Over four episodes, each filmed in real-time as one continuous shot, Adolescence colours in the background to this harrowing situation while telling Jamie’s story. The initial arrest and interview are followed by episodes set among his classmates at school, in custody, and with his family.
In the first hour, the one-shot technique pays dividends by approximating the realistic feel of a documentary series like 24 Hours in Police Custody. From the drive to the station, to the custody officer’s list of questions, to the fingerprinting and medical examination, it feels like an observation of real events.
In episode two, which follows the pupils at Jamie’s school, director Philip Barantini (who also used the one-shot technique to blood-pressure-raising realistic effect in restaurant drama Boiling Point), the one-shot is a feat of preparation, control and choreography. The expertise required to pull off the complex choreography of moving herds of children and actors around a school, is intimidatingly impressive.
Episode four is similarly impressive thanks to the empathy-generating acting talent of Graham and Tremarco as Jamie’s parents. We watch as Jamie’s family attempts to “get the day back” after it’s derailed by a cruelly thoughtless act.

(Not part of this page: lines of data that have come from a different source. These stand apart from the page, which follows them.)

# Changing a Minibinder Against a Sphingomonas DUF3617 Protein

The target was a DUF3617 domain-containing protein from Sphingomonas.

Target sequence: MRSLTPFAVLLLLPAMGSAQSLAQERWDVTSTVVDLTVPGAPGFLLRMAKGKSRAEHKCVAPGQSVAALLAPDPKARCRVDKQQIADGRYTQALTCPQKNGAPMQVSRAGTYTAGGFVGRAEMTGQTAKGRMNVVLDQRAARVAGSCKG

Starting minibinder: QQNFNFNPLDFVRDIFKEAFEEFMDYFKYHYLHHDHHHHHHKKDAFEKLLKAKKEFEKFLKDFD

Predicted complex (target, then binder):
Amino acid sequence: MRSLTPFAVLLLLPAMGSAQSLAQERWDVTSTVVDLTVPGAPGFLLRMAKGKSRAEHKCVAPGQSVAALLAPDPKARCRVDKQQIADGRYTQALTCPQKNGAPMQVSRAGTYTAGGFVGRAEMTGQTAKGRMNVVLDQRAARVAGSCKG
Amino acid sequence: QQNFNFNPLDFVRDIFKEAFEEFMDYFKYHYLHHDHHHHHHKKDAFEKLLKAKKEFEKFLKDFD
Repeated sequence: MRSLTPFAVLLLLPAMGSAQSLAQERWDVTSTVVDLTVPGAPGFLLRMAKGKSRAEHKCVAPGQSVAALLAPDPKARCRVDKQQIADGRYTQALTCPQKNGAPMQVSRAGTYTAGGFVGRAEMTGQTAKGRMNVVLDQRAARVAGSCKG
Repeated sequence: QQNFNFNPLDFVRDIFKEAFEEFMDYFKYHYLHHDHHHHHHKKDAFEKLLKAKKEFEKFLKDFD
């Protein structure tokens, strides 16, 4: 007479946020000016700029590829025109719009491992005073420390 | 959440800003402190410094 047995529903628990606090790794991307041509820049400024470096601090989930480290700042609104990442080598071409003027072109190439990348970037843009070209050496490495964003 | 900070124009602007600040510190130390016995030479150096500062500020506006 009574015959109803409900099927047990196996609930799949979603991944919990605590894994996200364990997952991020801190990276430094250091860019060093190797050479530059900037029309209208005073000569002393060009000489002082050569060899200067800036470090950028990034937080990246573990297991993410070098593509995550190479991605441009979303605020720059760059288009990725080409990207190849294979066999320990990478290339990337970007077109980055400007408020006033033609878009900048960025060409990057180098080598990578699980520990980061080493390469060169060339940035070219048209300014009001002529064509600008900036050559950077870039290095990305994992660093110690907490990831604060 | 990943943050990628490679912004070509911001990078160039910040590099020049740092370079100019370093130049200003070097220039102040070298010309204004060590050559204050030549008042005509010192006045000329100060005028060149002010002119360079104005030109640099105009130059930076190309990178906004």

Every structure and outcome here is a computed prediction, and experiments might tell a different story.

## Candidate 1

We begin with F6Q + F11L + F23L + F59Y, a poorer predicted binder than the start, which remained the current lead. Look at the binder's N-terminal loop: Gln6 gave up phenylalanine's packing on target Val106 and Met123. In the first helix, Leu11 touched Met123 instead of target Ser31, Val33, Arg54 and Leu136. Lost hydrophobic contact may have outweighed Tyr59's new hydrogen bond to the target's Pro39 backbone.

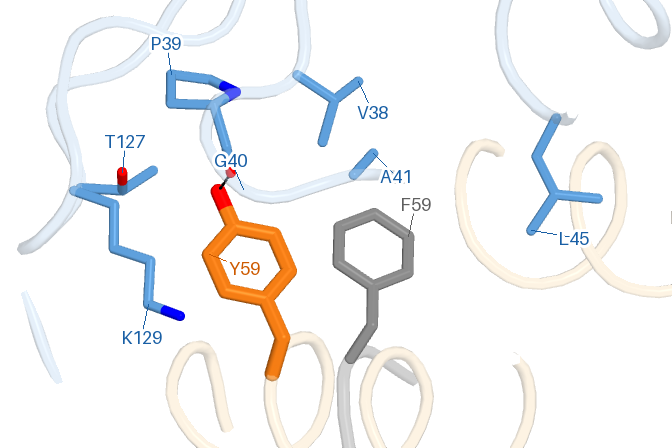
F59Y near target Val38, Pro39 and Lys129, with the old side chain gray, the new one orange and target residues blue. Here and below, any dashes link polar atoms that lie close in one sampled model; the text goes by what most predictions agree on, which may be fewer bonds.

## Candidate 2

It’s in episode three though, that the one-shot technique really pays off, thanks to the remarkable work of the young actor who plays Jamie. Almost entirely a two-hander between 15-year-old Owen Cooper and A Thousand Blows’ Erin Doherty as Briony Ariston, the clinical psychologist tasked with assessing Jamie, it is a remarkable hour showcasing one of the most captivating performances from a young screen actor in recent years.
Episode three is the hour of Adolescence I couldn’t turn away from. First by casting newcomer Owen, then by entrusting him with a script this complex, and by guiding him towards this performance, Barantini and his team have done something extraordinary. It was just announced that Cooper will play the young Heathcliff in Emerald Fennell’s starry, Margot Robbie-led take on Wuthering Heights. That’s sure to be the next high-profile role of many more to come, should Cooper choose to keep acting.
Doherty too, is terrific in Adolescence’s third episode, but she’s the solid gold frame for Cooper’s in-depth oil-painting portrait of a desperately confused, clever, sad and angry child. He’s singularly naturalistic, with a range so wide that it’s unsettling the same young actor who charmed in one moment can knock the wind out of you with shock in the next. Cooper and Doherty share Mamet-ish tennis match dialogue as Jamie tries to interpret and anticipate Briony’s line of questioning, and it’s never less than compelling. The fact that it’s taking place like a stage play, in real time and in a single take just makes it all the more extraordinary.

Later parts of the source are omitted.